And rather than obsessing about about the planet being too populated, remember on a more local level society needs children- they will be the ones paying your pension, growing up to be the doctors, police, shop workers etc we need. Society needs children, so I wouldn't be quite so obnoxious about it, enjoy your choice and respect others.

LardLizard · 12/01/2019 08:06

I think it’s a perfectly valid choice to decide not to have children

I think a lot of people have kids not because it’s a logical thing to do
But that it’s just an emotional need they want that unconditional love and want to give that unconditional love

I’ve been lucky in that I’ve not really found it that hard and have really enjoyed parenting
But i can imagine eve. If you’ve relaly strugggled with it
It’s so fullfulljgn and rewarding you would still think it was worth it

pictish · 12/01/2019 08:06

Seriously...why are you here?

Ichabod2000 · 12/01/2019 08:06

I'm not bashing anyone - I just tried to humourously exaggerate my apparent inability to understand the advantages of having children.

OP posts:
Ichabod2000 · 12/01/2019 08:08

I've come to mumsnet, everyone asking, because I'm struggling with the questions people ask me about my child-having state - and this is a place where people talk about parenting experiences.

OP posts:
Stillwishihadabs · 12/01/2019 08:09

Nobody should have children if they don't want them obviously. DH and i have 2 I do not consider that to be ecologically irresponsible. Overpopulation is not a problem in the West, in sub Saharan Afri a women are still having 8 and 9 children, that's the issue. Also some unusual families like the Duggars

OhTheRoses · 12/01/2019 08:09

My mother didn't have the urge and I wrecked her life (well having sex in 1959 did actually). I spent my childhood being told I was unwanted and how much better her life would be if she hadn't got pg and hadn't had to marry my dad. He was a nice man, she worked, plenty of money and help.

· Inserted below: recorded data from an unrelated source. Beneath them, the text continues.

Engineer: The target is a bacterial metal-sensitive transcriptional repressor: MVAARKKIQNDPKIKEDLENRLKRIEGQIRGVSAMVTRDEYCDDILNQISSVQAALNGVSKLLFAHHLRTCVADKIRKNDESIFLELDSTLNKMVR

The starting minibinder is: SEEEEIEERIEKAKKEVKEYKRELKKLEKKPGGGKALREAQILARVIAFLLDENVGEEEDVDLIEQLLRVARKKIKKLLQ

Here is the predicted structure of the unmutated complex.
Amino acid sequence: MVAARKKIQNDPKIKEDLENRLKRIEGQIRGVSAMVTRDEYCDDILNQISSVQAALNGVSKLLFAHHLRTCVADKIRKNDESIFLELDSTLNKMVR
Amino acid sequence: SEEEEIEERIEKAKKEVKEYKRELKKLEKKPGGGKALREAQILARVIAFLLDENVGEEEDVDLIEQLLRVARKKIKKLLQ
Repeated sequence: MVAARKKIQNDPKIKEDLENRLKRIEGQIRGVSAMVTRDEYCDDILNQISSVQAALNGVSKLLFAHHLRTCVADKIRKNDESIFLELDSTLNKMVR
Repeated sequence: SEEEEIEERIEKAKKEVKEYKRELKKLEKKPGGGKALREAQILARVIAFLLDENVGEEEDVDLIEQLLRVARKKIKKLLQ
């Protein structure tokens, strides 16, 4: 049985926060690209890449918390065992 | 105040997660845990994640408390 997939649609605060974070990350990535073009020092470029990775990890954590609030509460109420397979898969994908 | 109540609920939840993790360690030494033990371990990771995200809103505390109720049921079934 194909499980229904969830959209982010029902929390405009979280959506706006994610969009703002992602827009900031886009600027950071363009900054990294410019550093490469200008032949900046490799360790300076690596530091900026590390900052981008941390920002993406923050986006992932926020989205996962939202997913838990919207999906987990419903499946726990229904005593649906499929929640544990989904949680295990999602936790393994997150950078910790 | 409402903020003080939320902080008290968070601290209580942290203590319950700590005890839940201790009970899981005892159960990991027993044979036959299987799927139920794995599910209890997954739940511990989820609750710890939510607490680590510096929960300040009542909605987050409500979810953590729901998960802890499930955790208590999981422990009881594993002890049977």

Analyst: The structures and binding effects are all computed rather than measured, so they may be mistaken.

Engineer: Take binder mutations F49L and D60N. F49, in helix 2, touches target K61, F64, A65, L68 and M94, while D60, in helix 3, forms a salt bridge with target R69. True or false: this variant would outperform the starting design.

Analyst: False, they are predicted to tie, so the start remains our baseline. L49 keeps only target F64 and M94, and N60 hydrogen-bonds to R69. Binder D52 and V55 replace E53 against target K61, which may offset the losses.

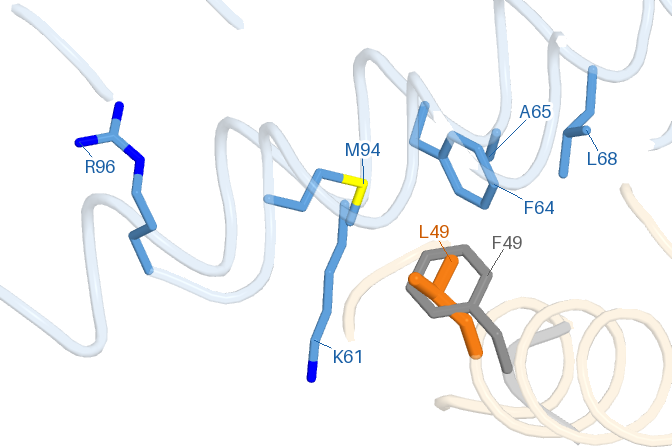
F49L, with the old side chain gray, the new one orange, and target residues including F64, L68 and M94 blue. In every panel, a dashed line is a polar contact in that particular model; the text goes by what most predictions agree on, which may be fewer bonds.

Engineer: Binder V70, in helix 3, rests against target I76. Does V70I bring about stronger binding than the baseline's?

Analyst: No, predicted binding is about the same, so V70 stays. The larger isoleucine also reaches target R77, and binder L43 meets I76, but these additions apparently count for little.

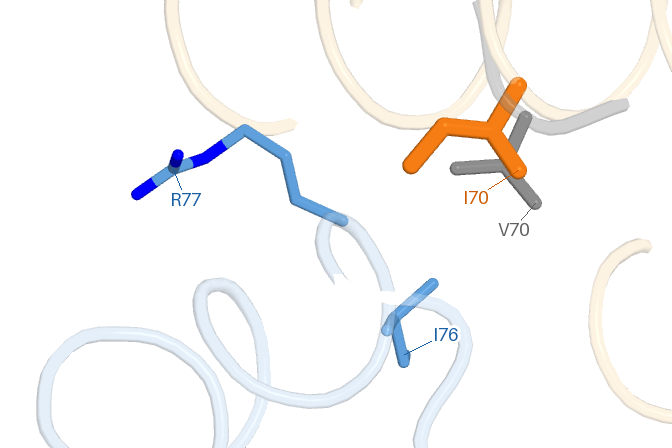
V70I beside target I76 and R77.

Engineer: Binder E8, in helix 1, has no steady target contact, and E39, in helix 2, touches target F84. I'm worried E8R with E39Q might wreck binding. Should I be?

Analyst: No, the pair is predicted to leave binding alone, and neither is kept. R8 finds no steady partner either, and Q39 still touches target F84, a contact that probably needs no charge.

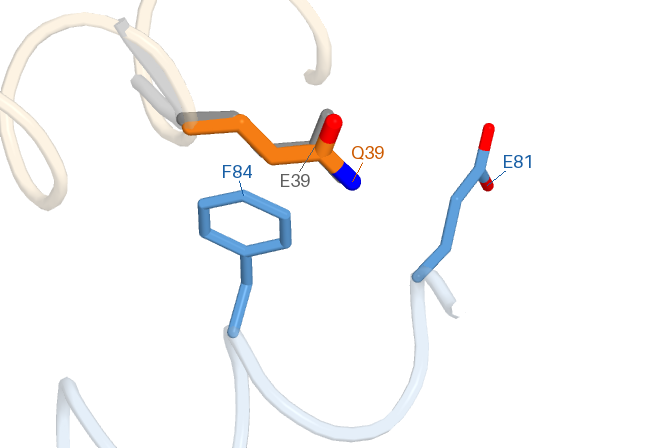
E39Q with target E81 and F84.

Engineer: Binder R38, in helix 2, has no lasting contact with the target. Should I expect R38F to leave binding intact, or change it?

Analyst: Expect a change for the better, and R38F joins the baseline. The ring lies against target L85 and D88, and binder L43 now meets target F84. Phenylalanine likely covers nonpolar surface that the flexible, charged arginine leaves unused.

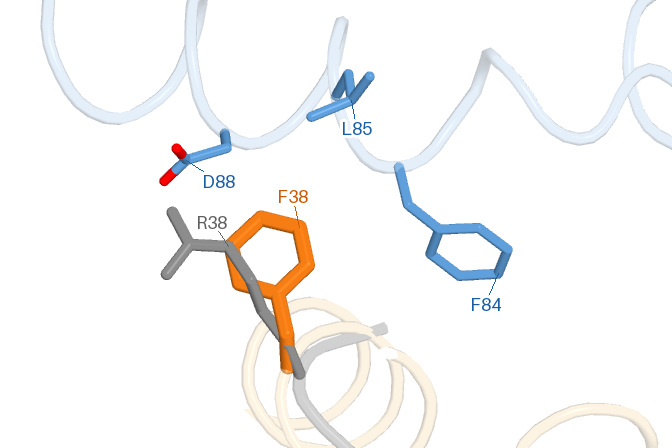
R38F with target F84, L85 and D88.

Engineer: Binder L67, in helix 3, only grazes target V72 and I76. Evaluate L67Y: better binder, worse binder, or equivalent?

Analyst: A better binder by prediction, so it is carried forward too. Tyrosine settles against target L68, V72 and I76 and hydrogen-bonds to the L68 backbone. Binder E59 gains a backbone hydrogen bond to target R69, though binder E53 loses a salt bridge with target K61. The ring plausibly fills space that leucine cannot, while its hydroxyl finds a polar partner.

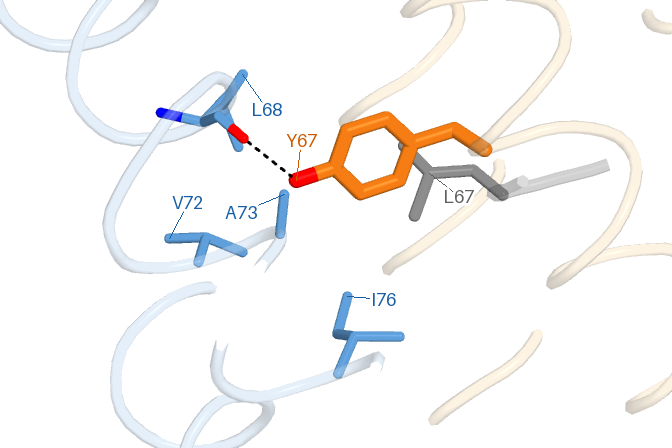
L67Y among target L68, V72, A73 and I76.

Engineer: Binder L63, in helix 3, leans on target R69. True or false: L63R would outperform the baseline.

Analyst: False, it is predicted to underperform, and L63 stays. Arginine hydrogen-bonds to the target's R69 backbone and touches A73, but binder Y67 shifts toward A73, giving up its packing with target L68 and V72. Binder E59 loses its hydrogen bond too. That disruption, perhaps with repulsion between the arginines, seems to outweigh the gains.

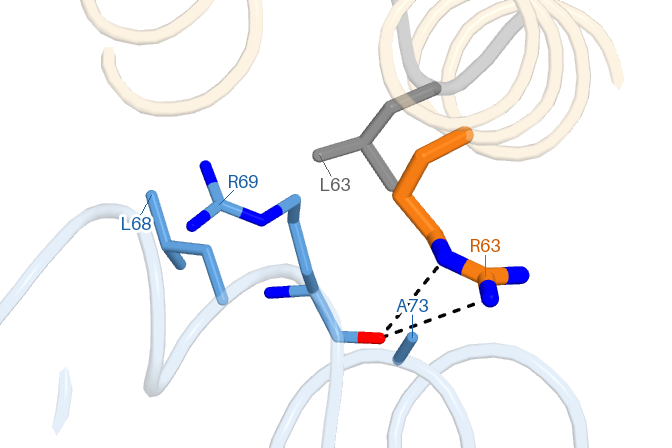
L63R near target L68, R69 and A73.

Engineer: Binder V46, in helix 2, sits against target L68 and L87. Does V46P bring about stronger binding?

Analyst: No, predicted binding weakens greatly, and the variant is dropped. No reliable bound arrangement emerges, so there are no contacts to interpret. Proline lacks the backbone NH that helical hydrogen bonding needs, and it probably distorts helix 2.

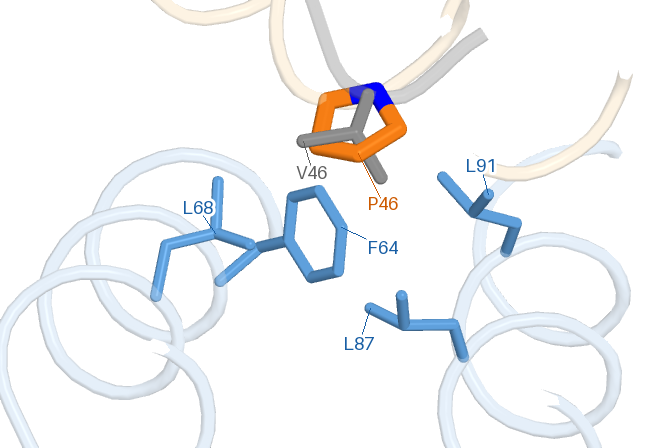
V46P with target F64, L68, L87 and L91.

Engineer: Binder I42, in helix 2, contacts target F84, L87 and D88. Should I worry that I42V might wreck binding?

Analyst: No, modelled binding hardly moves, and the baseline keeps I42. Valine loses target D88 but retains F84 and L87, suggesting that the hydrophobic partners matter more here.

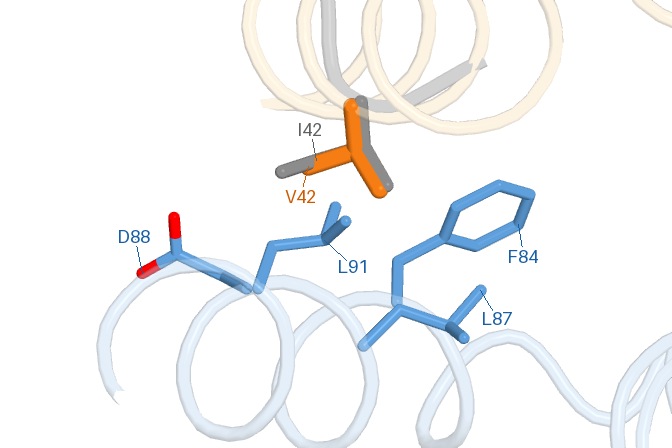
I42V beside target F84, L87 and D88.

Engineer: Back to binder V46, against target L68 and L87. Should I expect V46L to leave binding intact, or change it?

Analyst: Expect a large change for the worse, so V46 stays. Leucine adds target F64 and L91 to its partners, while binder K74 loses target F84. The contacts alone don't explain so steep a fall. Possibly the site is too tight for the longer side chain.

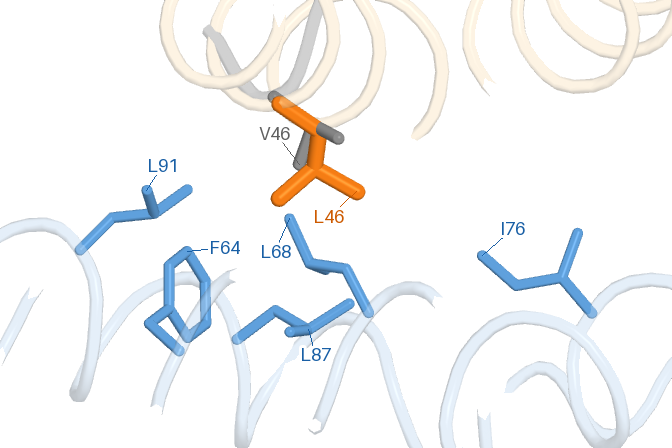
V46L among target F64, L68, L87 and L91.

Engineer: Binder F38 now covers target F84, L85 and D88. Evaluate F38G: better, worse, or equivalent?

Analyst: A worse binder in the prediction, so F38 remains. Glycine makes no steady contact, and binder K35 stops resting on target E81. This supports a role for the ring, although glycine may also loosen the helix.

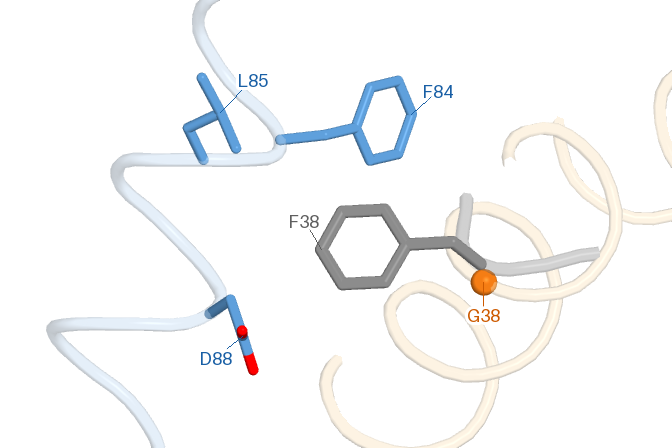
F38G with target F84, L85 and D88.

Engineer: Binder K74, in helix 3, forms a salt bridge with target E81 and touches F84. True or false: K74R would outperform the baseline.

I cannot remenber a time when I did not want children. My life's ambition was to be a mummy.

But, first I had a career (not really planned) in the City. Bought a flat, then a house, travelled a bit, had a fantastic wardrobe, car, freedom. Met DH, had two DC, had several years at home. Went back to work p/t when youngest entered y1. Second career took off.

Having children is wonderful. I had so much fun when they were little: leaf kicking, watching them grow, waiting for Harry Potter books and films, the museums, jumping waves, teaching them to read, their colours, blowing bubbles, looks of wonder and that soft, arm curled unconditional love that comes with it.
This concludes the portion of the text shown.